When scientists discover a new star or galaxy, they typically rely on information gleaned from academic papers, catalogs and other existing information to classify their discovery. This may be typical, but it’s not as efficient as it could be. That’s why researchers from the University of Illinois have created a star-galaxy classification framework that utilizes neural networks for all the heavy lifting.
ConvNets is what’s known as a “deep convolutional neural network,” a type of computer program designed to “learn” along the same lines as a biological brain, and used frequently in image identification. According to creators Edward J. Kim and Robert J. Brunner, it fetches data direct from the Sloan Digital Sky Survey and Canada-France-Hawaii-Telescope Lensing Survey to compile accurate classifications that are competitive with more conventional machine learning techniques.

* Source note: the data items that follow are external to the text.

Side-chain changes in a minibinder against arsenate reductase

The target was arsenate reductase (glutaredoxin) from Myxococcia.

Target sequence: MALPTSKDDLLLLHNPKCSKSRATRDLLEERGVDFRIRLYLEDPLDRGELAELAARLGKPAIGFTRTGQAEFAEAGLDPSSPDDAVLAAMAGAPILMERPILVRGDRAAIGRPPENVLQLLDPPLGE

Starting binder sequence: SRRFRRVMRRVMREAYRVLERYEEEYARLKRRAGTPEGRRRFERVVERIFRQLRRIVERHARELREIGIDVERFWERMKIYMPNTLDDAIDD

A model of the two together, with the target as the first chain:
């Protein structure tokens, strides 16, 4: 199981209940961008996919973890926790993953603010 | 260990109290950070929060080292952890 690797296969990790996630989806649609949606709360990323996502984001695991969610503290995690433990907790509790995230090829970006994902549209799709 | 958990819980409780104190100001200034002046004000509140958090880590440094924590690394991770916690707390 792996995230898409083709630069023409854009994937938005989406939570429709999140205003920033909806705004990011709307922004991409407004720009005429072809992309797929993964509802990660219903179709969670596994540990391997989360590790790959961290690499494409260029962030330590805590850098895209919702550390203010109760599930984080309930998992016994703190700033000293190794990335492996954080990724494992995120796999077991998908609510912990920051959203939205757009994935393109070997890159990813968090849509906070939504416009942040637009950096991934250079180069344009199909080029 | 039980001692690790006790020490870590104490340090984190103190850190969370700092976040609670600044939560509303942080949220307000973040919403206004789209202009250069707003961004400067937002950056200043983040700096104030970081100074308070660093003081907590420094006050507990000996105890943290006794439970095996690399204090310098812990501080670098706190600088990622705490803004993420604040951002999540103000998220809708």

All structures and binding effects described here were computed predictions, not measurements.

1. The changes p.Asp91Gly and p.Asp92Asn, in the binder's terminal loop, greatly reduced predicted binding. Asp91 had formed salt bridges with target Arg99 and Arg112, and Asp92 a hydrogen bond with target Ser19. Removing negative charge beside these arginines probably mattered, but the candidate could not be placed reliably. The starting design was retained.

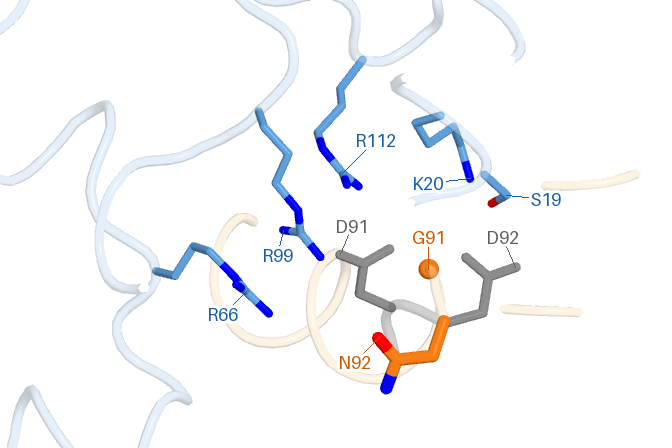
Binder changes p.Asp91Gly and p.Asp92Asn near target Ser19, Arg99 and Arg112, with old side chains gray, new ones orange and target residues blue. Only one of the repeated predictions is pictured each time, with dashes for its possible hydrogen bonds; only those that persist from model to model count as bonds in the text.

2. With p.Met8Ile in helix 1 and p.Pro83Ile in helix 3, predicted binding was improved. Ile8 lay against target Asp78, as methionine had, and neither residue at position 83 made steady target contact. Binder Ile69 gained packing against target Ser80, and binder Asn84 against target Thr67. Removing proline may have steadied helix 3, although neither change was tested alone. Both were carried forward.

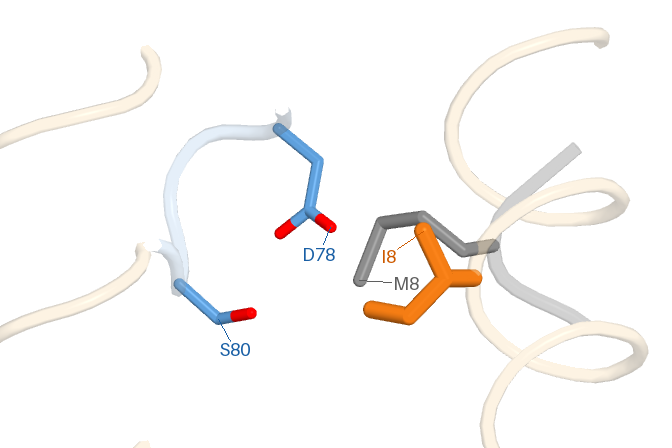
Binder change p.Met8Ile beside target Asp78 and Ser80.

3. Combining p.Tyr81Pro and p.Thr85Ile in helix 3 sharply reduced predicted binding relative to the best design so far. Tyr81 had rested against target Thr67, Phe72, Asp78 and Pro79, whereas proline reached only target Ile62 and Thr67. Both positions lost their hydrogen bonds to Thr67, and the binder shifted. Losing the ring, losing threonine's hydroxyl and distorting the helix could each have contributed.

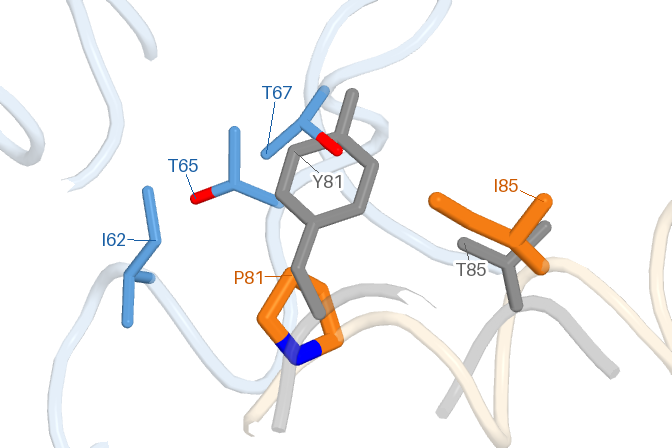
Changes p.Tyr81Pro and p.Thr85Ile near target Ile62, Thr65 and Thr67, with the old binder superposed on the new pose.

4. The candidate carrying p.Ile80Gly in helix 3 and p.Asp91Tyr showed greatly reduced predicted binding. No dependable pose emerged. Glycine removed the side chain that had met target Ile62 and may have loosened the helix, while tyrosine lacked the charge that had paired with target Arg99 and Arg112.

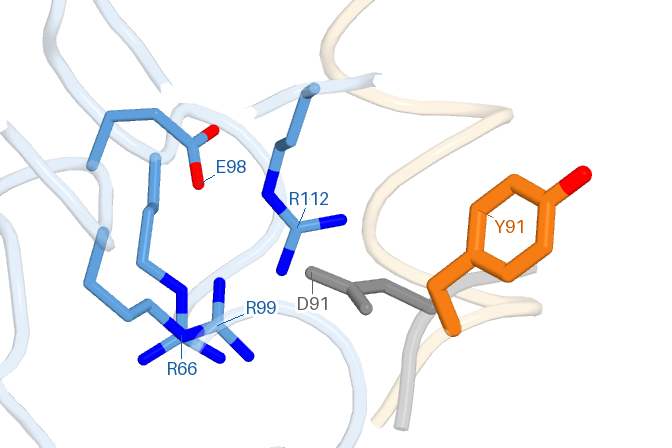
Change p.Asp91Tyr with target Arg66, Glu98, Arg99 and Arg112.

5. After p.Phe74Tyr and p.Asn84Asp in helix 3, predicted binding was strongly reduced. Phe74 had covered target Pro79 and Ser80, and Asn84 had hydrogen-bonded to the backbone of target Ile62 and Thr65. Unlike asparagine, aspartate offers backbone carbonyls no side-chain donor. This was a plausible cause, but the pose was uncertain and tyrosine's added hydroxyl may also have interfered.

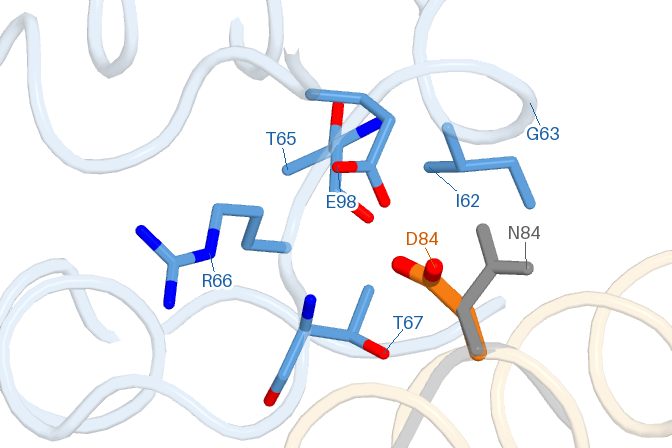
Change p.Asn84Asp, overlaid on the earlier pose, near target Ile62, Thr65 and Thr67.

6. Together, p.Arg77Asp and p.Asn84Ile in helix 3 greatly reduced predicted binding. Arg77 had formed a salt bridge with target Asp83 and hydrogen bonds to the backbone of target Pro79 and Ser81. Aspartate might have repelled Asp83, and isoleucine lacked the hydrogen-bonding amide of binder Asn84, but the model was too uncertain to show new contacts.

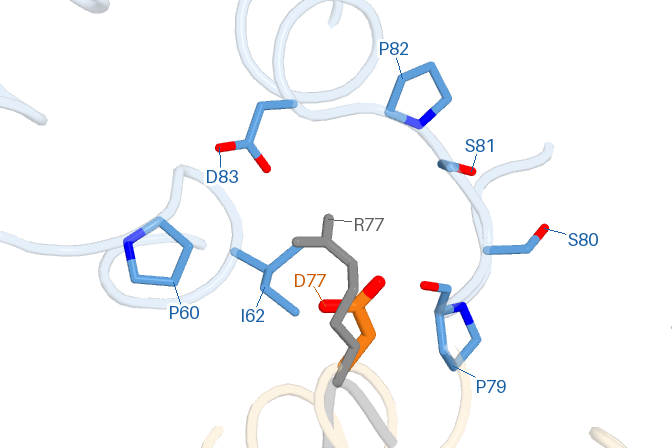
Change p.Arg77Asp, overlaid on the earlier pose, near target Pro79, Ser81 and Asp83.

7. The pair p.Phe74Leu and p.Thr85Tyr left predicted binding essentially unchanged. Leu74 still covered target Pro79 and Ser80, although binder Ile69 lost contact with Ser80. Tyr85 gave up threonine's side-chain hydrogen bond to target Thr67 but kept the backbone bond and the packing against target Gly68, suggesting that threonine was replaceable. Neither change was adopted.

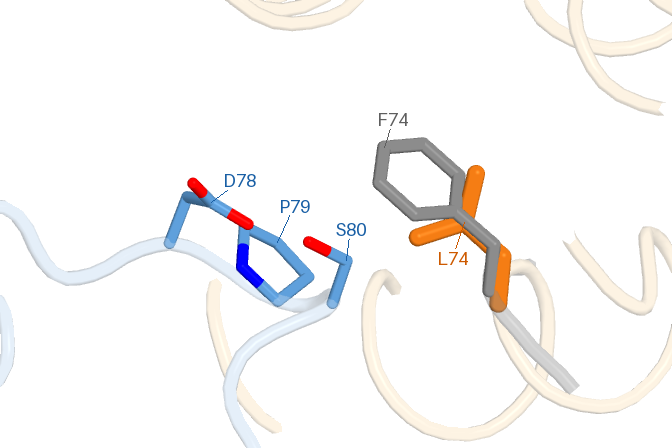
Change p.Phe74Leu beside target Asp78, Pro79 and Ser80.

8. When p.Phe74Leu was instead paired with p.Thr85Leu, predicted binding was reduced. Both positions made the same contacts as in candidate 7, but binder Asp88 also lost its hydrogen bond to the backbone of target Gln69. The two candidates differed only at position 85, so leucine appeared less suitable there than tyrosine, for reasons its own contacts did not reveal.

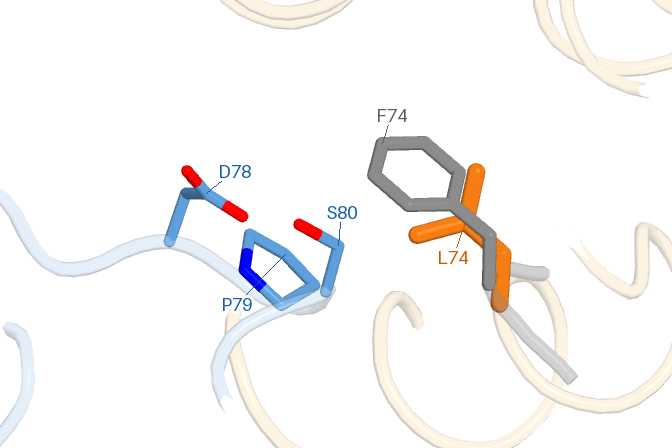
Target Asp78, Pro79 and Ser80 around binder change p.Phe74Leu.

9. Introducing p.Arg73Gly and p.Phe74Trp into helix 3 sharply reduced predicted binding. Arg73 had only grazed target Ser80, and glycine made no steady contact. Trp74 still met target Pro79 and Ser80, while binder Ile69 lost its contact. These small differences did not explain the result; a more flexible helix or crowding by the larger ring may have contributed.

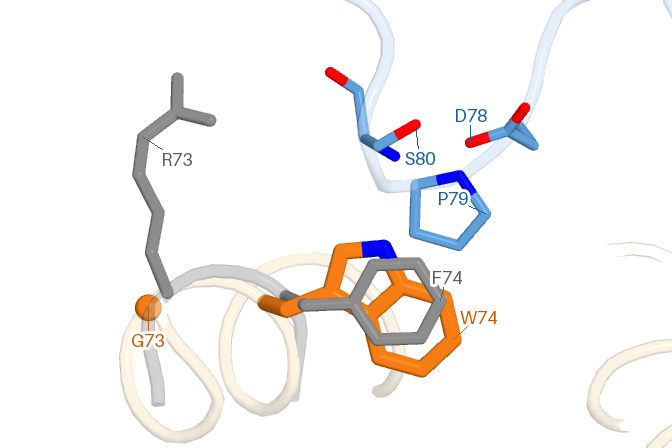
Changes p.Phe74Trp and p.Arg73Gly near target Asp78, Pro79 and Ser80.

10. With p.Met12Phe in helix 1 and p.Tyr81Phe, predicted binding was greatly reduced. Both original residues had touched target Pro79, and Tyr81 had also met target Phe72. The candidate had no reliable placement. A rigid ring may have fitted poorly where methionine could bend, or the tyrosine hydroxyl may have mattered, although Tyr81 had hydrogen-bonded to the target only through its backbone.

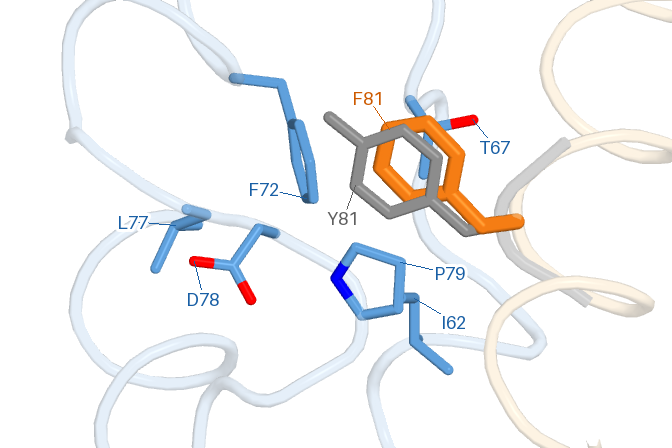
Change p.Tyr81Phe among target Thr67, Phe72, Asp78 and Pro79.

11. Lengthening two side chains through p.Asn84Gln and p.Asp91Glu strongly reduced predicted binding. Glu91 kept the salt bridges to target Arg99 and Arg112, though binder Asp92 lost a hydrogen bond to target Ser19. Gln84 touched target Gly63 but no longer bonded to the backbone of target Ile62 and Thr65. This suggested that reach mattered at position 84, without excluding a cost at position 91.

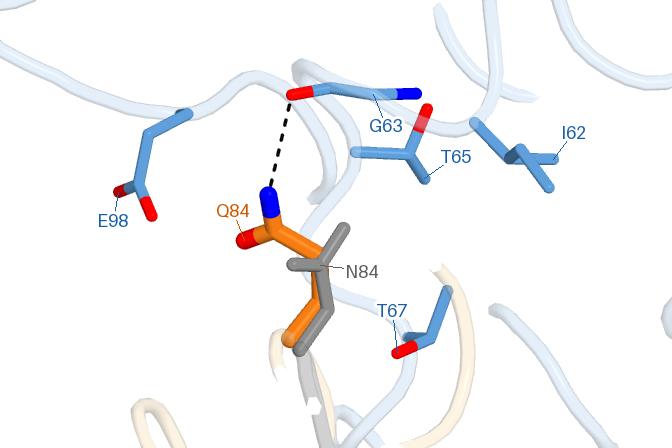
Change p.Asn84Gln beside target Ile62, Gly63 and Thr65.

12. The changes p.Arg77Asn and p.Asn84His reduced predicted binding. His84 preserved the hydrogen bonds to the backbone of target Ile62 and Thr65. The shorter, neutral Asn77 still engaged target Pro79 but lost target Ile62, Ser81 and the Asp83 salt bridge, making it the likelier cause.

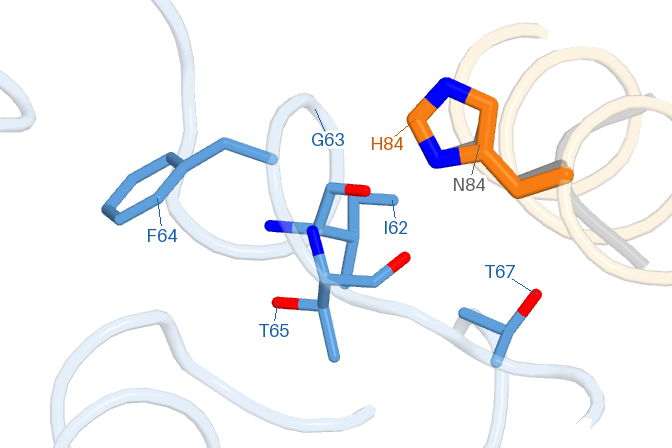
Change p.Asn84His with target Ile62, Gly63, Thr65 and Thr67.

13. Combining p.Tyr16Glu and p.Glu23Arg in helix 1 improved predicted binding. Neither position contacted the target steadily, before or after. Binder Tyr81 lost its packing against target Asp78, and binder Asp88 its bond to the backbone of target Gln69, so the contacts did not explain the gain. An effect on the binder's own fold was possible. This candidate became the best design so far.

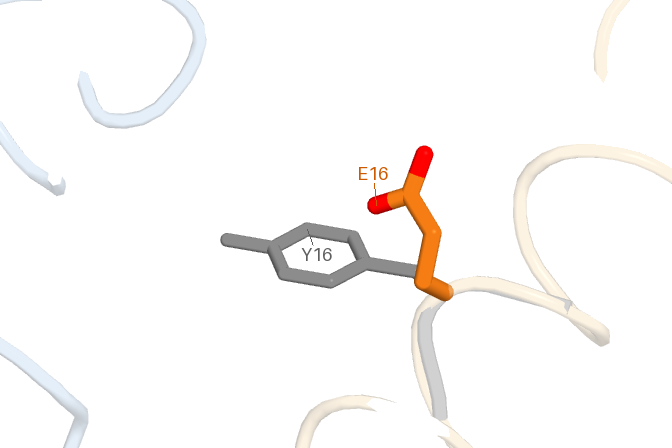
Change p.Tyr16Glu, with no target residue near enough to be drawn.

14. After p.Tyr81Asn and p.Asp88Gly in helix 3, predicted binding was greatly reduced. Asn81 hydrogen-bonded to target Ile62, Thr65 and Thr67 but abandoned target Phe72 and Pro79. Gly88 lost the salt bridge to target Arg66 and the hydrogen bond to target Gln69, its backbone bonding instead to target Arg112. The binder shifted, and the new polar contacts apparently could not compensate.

This isn’t the first time neural networks have been utilized when dealing with astronomy, with artificial neural networks first applied with star-galaxy classification back in 1992, though the latest from Kim and Brunner is more advanced, giving researchers the ability to classify billions of stars and galaxies via photometric data that otherwise wouldn’t be humanly possible.
Machine learning is seeping into several aspects of scientific research ranging from improving self-driving tech, facial recognition and more. It’ll be interesting to see how this sort of research and breakthroughs affect classification and even possibly space exploration in the future.